畢竟他都當了十七年的國子監祭酒了,滿朝上下,除了當初跟隨皇帝打天下的幾位之外,其他人差不多都是他的學生。
對待老師,豈能有不尊敬的道理?
這群人對方仲華有濾鏡,對方仲華的外孫也有,覺得既然是大儒的外孫,就應該克己守禮,學貫古今。
十二皇子從出生開始,就被拔高了期待,導致十二皇子成了他們兄弟姐妹之間禮數最周全的一個。
行完禮之後,終於可以坐下了,謝昭垮著臉揉了揉腿。
十二皇子見狀關心道:“你這是走得腿痠了?”
謝昭說:“可不是嘛,慶寧殿離昇平樓也太遠了,還不讓坐轎子,累死我了。”
身體好是一回事,累是另一回事。
後半句的抱怨謝昭說得很小聲,免得被誰聽到了去跟皇帝打小報告。
畢竟他前幾天才因為喝醉酒掉湖裡的事兒被嫌棄過,可不想再去皇帝跟前兒討嫌了。
好在十二皇子是個表裡如一的君子,謝昭才敢跟他小聲抱怨一句,不過也就一句,接著就安靜地揉腿。

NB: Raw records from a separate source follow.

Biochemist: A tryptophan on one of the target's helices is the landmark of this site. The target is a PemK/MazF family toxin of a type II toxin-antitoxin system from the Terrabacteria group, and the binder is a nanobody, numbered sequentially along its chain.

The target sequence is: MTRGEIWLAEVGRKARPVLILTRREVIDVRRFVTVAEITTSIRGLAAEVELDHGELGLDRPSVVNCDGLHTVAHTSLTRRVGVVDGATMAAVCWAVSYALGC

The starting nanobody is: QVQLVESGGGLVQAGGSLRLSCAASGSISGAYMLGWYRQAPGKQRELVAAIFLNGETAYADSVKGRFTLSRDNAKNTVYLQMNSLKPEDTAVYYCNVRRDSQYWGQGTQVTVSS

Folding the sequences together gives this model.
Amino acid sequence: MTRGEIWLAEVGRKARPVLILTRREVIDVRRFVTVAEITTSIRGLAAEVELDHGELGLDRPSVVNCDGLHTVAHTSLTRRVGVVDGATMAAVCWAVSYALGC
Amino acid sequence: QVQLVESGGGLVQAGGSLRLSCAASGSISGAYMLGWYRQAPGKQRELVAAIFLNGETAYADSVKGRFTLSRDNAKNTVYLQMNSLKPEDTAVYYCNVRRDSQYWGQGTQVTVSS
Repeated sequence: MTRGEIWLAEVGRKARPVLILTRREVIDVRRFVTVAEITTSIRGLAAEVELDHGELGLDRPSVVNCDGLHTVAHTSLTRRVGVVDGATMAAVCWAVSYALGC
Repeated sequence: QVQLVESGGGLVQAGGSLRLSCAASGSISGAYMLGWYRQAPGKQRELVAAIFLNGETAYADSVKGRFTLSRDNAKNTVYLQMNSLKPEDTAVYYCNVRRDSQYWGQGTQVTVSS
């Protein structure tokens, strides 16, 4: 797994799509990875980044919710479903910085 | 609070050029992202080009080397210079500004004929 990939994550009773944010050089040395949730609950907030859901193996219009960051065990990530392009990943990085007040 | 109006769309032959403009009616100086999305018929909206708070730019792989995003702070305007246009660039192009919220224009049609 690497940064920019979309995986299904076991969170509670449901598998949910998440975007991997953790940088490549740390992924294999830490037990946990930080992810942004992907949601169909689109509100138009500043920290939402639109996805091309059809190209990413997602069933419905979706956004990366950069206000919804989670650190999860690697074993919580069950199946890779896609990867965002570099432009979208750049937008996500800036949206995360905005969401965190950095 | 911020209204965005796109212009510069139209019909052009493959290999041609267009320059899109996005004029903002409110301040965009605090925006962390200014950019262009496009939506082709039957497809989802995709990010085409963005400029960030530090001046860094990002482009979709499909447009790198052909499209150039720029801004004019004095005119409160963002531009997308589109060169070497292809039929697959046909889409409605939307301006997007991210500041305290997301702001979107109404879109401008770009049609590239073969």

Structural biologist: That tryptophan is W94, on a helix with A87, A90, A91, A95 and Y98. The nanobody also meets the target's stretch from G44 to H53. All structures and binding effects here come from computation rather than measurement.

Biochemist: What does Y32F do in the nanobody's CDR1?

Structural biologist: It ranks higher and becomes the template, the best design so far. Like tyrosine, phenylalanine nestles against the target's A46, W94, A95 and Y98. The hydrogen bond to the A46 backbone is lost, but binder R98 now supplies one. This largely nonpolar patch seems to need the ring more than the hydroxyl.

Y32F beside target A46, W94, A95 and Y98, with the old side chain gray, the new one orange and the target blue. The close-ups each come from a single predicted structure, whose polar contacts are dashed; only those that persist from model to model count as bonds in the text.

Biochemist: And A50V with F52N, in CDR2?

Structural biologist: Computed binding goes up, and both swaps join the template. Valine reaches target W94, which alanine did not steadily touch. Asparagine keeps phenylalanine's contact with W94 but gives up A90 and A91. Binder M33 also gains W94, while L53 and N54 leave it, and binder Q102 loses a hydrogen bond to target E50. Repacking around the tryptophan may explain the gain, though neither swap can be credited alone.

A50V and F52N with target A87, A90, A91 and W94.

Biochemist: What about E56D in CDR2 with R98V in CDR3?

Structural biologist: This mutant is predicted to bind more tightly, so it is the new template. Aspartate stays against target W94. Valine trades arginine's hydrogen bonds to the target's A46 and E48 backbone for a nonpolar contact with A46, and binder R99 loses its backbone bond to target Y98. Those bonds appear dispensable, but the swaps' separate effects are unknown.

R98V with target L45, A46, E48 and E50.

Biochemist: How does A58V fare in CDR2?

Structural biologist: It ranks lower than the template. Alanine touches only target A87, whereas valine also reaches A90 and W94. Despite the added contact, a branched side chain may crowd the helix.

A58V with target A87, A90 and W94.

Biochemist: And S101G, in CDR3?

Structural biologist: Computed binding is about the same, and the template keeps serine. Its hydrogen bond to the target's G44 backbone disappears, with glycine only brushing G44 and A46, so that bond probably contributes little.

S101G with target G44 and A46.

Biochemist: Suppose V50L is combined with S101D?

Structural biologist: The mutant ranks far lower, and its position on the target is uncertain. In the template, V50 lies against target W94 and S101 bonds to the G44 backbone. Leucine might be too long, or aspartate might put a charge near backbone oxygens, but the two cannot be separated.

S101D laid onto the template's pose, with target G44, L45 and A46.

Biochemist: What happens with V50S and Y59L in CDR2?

揉著揉著,謝昭看了眼十二皇子,費解地問:“你腿不酸嗎?”
十二皇子語氣平淡:“酸啊。”
謝昭:“那,不需要揉揉嗎?”
十二皇子搖頭:“今日是宮宴,一會兒皇兄他們都要到了,此舉不太雅觀。”
謝昭:“?”
揉揉腿而已,有那麼嚴重嗎?
十二皇子嘆氣,別問,坐著就行了,動了就是不雅觀。
謝昭沉默,他今天算是見識到什麼叫若夫坐如屍、立如齊了。
“十一,十二,你們倆聊什麼呢?”
隨著一宣告朗的問話,一個看上去只比他們倆大兩三歲的皇子走了進來。
為什麼這麼肯定?
因為這人穿著和他們一樣的青色袞龍袍,兩肩及胸前後背皆有團龍,這是隻有還未封王的皇子和親王世子才能穿的。
親王世子可不敢這麼稱呼他倆,那就只有皇子了。
謝昭還在對著記憶辨認,十二皇子卻已經先站起來行禮了,就跟之前見到他時一模一樣。
“十哥。”
十皇子見怪不怪地回了一禮,然後才說:“十二,咱們兄弟之間就不用這麼客氣了吧。”
十二皇子直起身平靜地回:“禮不可廢。”
十皇子擺手:“哎行行行,當我沒說。”
謝昭也站起來了,打算學一下十二皇子,十皇子卻瞪了他一眼,上去就把胳膊搭謝昭肩膀上,夾住他脖子,完成了哥哥對弟弟的壓制。
“怎麼的,小十一,你也跟著學壞了?”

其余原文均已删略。